▶ **Records for the task**
+---+
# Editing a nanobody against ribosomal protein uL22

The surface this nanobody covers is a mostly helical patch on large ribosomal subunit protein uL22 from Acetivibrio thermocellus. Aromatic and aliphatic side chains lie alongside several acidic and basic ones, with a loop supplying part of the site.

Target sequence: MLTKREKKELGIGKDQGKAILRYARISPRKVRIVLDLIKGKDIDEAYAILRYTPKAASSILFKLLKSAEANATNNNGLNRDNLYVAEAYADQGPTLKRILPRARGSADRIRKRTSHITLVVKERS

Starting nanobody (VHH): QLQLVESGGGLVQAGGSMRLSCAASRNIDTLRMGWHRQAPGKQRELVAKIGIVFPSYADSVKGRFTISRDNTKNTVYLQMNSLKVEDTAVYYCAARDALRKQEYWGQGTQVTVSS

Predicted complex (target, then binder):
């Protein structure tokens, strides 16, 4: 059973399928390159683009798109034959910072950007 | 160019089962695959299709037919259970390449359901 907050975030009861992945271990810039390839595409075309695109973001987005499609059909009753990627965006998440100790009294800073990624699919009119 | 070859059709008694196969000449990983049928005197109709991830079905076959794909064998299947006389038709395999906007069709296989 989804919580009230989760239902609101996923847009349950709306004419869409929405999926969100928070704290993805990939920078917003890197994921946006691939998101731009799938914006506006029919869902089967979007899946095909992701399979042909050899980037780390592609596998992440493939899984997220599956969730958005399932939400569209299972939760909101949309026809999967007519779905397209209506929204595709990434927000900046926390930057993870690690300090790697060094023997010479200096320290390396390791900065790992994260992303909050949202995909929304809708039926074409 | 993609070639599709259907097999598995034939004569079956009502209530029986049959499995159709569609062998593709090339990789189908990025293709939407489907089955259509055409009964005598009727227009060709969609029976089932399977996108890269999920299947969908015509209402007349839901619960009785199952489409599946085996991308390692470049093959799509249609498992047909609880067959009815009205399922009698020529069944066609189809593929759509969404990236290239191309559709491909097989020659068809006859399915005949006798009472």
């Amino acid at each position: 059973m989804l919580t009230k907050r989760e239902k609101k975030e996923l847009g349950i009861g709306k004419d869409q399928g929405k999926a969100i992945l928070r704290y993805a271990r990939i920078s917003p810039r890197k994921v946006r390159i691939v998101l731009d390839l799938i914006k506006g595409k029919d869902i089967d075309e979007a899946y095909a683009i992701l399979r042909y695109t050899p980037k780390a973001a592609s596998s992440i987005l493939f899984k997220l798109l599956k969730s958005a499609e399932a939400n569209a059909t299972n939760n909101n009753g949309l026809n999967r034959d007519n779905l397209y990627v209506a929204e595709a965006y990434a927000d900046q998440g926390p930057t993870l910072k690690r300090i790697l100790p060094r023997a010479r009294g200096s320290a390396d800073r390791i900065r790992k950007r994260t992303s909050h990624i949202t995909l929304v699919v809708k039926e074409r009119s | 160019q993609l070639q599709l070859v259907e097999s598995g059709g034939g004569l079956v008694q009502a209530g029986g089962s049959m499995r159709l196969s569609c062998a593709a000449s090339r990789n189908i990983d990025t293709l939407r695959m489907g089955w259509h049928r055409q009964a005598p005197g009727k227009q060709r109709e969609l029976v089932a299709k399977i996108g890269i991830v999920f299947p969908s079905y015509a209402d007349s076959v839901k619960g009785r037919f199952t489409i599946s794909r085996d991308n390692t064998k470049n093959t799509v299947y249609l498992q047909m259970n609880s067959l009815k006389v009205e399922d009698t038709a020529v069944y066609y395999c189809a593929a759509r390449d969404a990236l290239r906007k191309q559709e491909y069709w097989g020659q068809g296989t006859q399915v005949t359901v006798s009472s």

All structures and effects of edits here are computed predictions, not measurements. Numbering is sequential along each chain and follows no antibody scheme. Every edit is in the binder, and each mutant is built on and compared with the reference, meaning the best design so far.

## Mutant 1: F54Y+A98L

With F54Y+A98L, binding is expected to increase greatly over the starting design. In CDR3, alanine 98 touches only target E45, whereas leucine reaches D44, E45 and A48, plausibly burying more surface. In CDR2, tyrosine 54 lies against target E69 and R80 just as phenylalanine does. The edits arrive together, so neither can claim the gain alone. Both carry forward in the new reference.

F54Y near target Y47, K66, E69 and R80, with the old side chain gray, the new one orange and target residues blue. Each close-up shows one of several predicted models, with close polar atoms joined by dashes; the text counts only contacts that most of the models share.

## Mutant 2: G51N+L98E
+---+
▶ **Assignment**
Every entry should be printed again exactly as it stands.

▶ **Response to the task**
# Editing a nanobody against ribosomal protein uL22

The surface this nanobody covers is a mostly helical patch on large ribosomal subunit protein uL22 from Acetivibrio thermocellus. Aromatic and aliphatic side chains lie alongside several acidic and basic ones, with a loop supplying part of the site.

Target sequence: MLTKREKKELGIGKDQGKAILRYARISPRKVRIVLDLIKGKDIDEAYAILRYTPKAASSILFKLLKSAEANATNNNGLNRDNLYVAEAYADQGPTLKRILPRARGSADRIRKRTSHITLVVKERS

Starting nanobody (VHH): QLQLVESGGGLVQAGGSMRLSCAASRNIDTLRMGWHRQAPGKQRELVAKIGIVFPSYADSVKGRFTISRDNTKNTVYLQMNSLKVEDTAVYYCAARDALRKQEYWGQGTQVTVSS

Predicted complex (target, then binder):
């Protein structure tokens, strides 16, 4: 059973399928390159683009798109034959910072950007 | 160019089962695959299709037919259970390449359901 907050975030009861992945271990810039390839595409075309695109973001987005499609059909009753990627965006998440100790009294800073990624699919009119 | 070859059709008694196969000449990983049928005197109709991830079905076959794909064998299947006389038709395999906007069709296989 989804919580009230989760239902609101996923847009349950709306004419869409929405999926969100928070704290993805990939920078917003890197994921946006691939998101731009799938914006506006029919869902089967979007899946095909992701399979042909050899980037780390592609596998992440493939899984997220599956969730958005399932939400569209299972939760909101949309026809999967007519779905397209209506929204595709990434927000900046926390930057993870690690300090790697060094023997010479200096320290390396390791900065790992994260992303909050949202995909929304809708039926074409 | 993609070639599709259907097999598995034939004569079956009502209530029986049959499995159709569609062998593709090339990789189908990025293709939407489907089955259509055409009964005598009727227009060709969609029976089932399977996108890269999920299947969908015509209402007349839901619960009785199952489409599946085996991308390692470049093959799509249609498992047909609880067959009815009205399922009698020529069944066609189809593929759509969404990236290239191309559709491909097989020659068809006859399915005949006798009472």
């Amino acid at each position: 059973m989804l919580t009230k907050r989760e239902k609101k975030e996923l847009g349950i009861g709306k004419d869409q399928g929405k999926a969100i992945l928070r704290y993805a271990r990939i920078s917003p810039r890197k994921v946006r390159i691939v998101l731009d390839l799938i914006k506006g595409k029919d869902i089967d075309e979007a899946y095909a683009i992701l399979r042909y695109t050899p980037k780390a973001a592609s596998s992440i987005l493939f899984k997220l798109l599956k969730s958005a499609e399932a939400n569209a059909t299972n939760n909101n009753g949309l026809n999967r034959d007519n779905l397209y990627v209506a929204e595709a965006y990434a927000d900046q998440g926390p930057t993870l910072k690690r300090i790697l100790p060094r023997a010479r009294g200096s320290a390396d800073r390791i900065r790992k950007r994260t992303s909050h990624i949202t995909l929304v699919v809708k039926e074409r009119s | 160019q993609l070639q599709l070859v259907e097999s598995g059709g034939g004569l079956v008694q009502a209530g029986g089962s049959m499995r159709l196969s569609c062998a593709a000449s090339r990789n189908i990983d990025t293709l939407r695959m489907g089955w259509h049928r055409q009964a005598p005197g009727k227009q060709r109709e969609l029976v089932a299709k399977i996108g890269i991830v999920f299947p969908s079905y015509a209402d007349s076959v839901k619960g009785r037919f199952t489409i599946s794909r085996d991308n390692t064998k470049n093959t799509v299947y249609l498992q047909m259970n609880s067959l009815k006389v009205e399922d009698t038709a020529v069944y066609y395999c189809a593929a759509r390449d969404a990236l290239r906007k191309q559709e491909y069709w097989g020659q068809g296989t006859q399915v005949t359901v006798s009472s």

All structures and effects of edits here are computed predictions, not measurements. Numbering is sequential along each chain and follows no antibody scheme. Every edit is in the binder, and each mutant is built on and compared with the reference, meaning the best design so far.

## Mutant 1: F54Y+A98L

With F54Y+A98L, binding is expected to increase greatly over the starting design. In CDR3, alanine 98 touches only target E45, whereas leucine reaches D44, E45 and A48, plausibly burying more surface. In CDR2, tyrosine 54 lies against target E69 and R80 just as phenylalanine does. The edits arrive together, so neither can claim the gain alone. Both carry forward in the new reference.

F54Y near target Y47, K66, E69 and R80, with the old side chain gray, the new one orange and target residues blue. Each close-up shows one of several predicted models, with close polar atoms joined by dashes; the text counts only contacts that most of the models share.

## Mutant 2: G51N+L98E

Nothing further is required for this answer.